第22話 魔素変換炉から出来た布
「縫製工場は……やっぱりやめましょう」
セシリアが言うと、砦の広場にいた全員がうなずいた。
「いくらなんでも、あの布の量はおかしい……。下着からドレスまで量産体制って、戦争でも始める気かよ」
ミリが顔を引きつらせながら呟く。
「では、魔素変換炉を用い、基礎素材から繊維を再構成してみてはいかがでしょう」
すっと手を上げたのはリィナだった。いつものように無表情ながらも、わずかに光る瞳には確信がある。
「布って、魔素で作れるものなのか?」
「可能です。アルケストラ帝国では〈セルリア繊維〉という人工繊維が実用化されていました。魔素と植物性構造因子を組み合わせて生成します」
「……なんか、すごそうだな」
セシリアもミリも目をぱちくりとさせる。
「理論上は、純度の高い魔素があれば問題ありません。ただし、レシピは私の内部データベースに記録されている情報を参考に、現地素材に適応させる必要があります」
「お、おお……わかんないけど、任せるわ、リィナ!」
ユリウスの合図で、魔素変換炉が再起動される。リィナは手際よく炉に魔素流路を接続し、石版のような制御盤に指を滑らせた。

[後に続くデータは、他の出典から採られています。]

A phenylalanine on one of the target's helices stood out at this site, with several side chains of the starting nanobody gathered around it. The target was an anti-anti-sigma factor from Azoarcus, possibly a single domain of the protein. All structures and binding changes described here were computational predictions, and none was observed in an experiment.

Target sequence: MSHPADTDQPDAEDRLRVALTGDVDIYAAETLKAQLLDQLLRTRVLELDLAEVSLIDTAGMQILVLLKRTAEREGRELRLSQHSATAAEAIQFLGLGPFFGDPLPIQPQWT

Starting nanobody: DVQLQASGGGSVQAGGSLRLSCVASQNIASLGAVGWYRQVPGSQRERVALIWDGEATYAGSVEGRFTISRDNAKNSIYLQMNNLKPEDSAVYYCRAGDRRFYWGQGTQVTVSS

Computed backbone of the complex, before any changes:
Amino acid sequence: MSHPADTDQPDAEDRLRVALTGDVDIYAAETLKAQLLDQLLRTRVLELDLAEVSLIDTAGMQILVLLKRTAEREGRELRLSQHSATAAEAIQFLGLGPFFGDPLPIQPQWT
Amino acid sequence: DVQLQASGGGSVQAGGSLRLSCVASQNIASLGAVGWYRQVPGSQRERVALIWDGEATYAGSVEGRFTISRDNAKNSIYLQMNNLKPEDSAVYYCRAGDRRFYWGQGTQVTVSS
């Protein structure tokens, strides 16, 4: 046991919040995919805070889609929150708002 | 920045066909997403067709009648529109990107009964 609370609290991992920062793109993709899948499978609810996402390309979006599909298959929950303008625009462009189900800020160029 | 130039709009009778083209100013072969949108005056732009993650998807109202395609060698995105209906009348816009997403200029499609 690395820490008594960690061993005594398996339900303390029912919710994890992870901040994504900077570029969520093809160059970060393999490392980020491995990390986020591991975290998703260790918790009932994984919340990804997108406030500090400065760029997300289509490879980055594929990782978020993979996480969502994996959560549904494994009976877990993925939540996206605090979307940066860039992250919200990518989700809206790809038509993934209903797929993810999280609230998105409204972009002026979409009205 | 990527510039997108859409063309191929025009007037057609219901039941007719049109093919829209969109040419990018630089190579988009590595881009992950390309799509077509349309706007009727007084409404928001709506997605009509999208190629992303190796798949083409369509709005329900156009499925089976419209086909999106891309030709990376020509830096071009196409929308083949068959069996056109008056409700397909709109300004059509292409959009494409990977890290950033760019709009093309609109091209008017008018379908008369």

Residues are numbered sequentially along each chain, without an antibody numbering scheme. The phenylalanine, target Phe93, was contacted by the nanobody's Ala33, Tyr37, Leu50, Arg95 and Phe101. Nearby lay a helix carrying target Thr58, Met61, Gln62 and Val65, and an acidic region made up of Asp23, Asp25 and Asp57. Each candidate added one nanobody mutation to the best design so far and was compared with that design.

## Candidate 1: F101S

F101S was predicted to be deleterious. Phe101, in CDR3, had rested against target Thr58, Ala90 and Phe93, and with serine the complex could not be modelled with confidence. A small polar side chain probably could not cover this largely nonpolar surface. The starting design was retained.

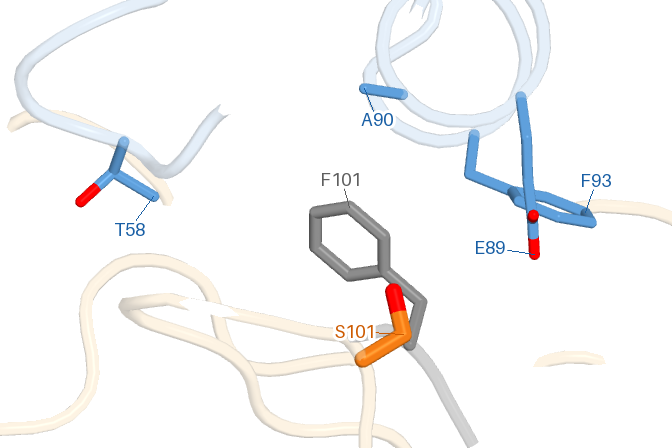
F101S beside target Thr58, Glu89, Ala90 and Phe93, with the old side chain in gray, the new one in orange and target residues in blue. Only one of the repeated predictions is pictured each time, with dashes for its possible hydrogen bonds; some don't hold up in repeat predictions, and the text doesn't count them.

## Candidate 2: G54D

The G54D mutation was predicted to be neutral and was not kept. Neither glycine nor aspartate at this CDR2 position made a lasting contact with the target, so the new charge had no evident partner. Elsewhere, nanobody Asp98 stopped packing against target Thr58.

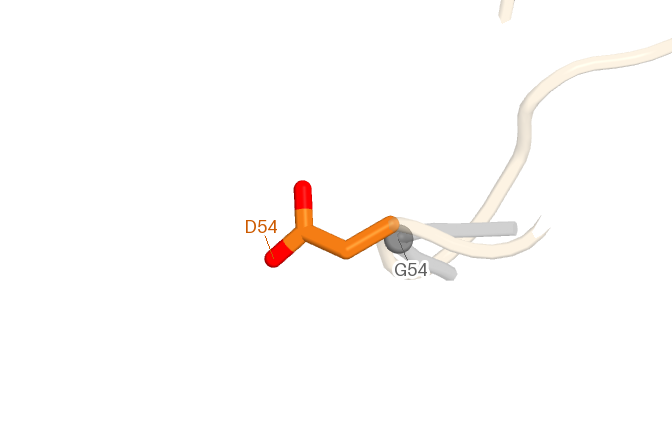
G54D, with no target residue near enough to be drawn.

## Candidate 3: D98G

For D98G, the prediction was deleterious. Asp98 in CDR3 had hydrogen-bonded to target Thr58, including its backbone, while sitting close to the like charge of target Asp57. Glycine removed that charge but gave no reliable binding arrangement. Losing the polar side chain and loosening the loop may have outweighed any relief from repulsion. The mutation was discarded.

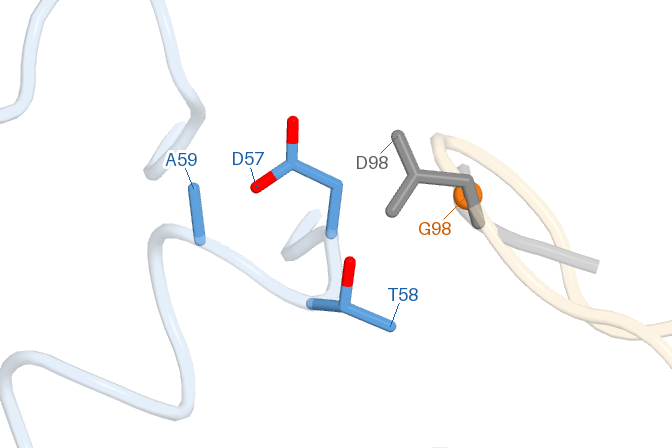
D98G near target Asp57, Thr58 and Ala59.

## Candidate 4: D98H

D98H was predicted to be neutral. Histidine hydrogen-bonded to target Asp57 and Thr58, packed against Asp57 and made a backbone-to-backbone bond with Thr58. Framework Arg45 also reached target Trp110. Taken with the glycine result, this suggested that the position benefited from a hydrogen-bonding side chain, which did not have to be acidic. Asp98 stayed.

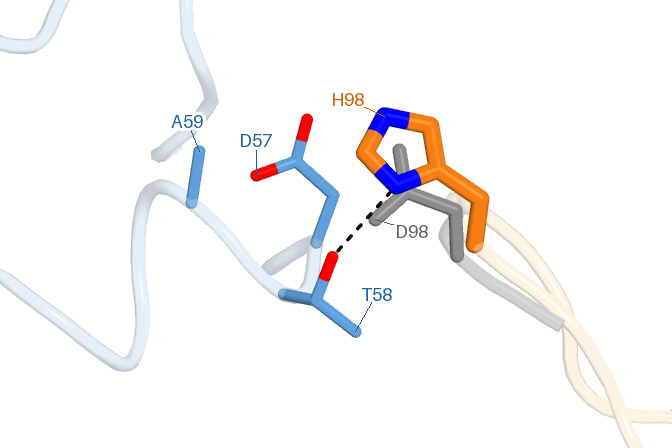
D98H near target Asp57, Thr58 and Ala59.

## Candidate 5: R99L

「材料投入。魔素変換開始。分子構造展開……開始しました」
光が走り、炉の内部で何かが編まれていくような音が響く。
十数分後、変換炉から排出されたのは、やわらかな光沢を持つ、真っ白な布だった。
「おぉぉ……」
「すげぇ、ほんとに布になってる!」
セシリアとミリが駆け寄って触れると、それはまるでシルクのようになめらかで、しかも丈夫だった。
「これは……下着からワンピース、フード付きのコートまで、用途に応じた布地が生成可能です」
「なにその万能ぶり!? 優秀すぎない!?」
ミリが叫ぶが、リィナはほんの少し、得意げに胸を張っていた。彼女の中のアルケストラ帝国の技術が、いま再び形となったのだ。
「これで、ようやくちゃんとした服が……!」
「……もう、デザインはリィナには任せないけどね」
セシリアが小声で付け加えたが、誰も聞いてはいなかった。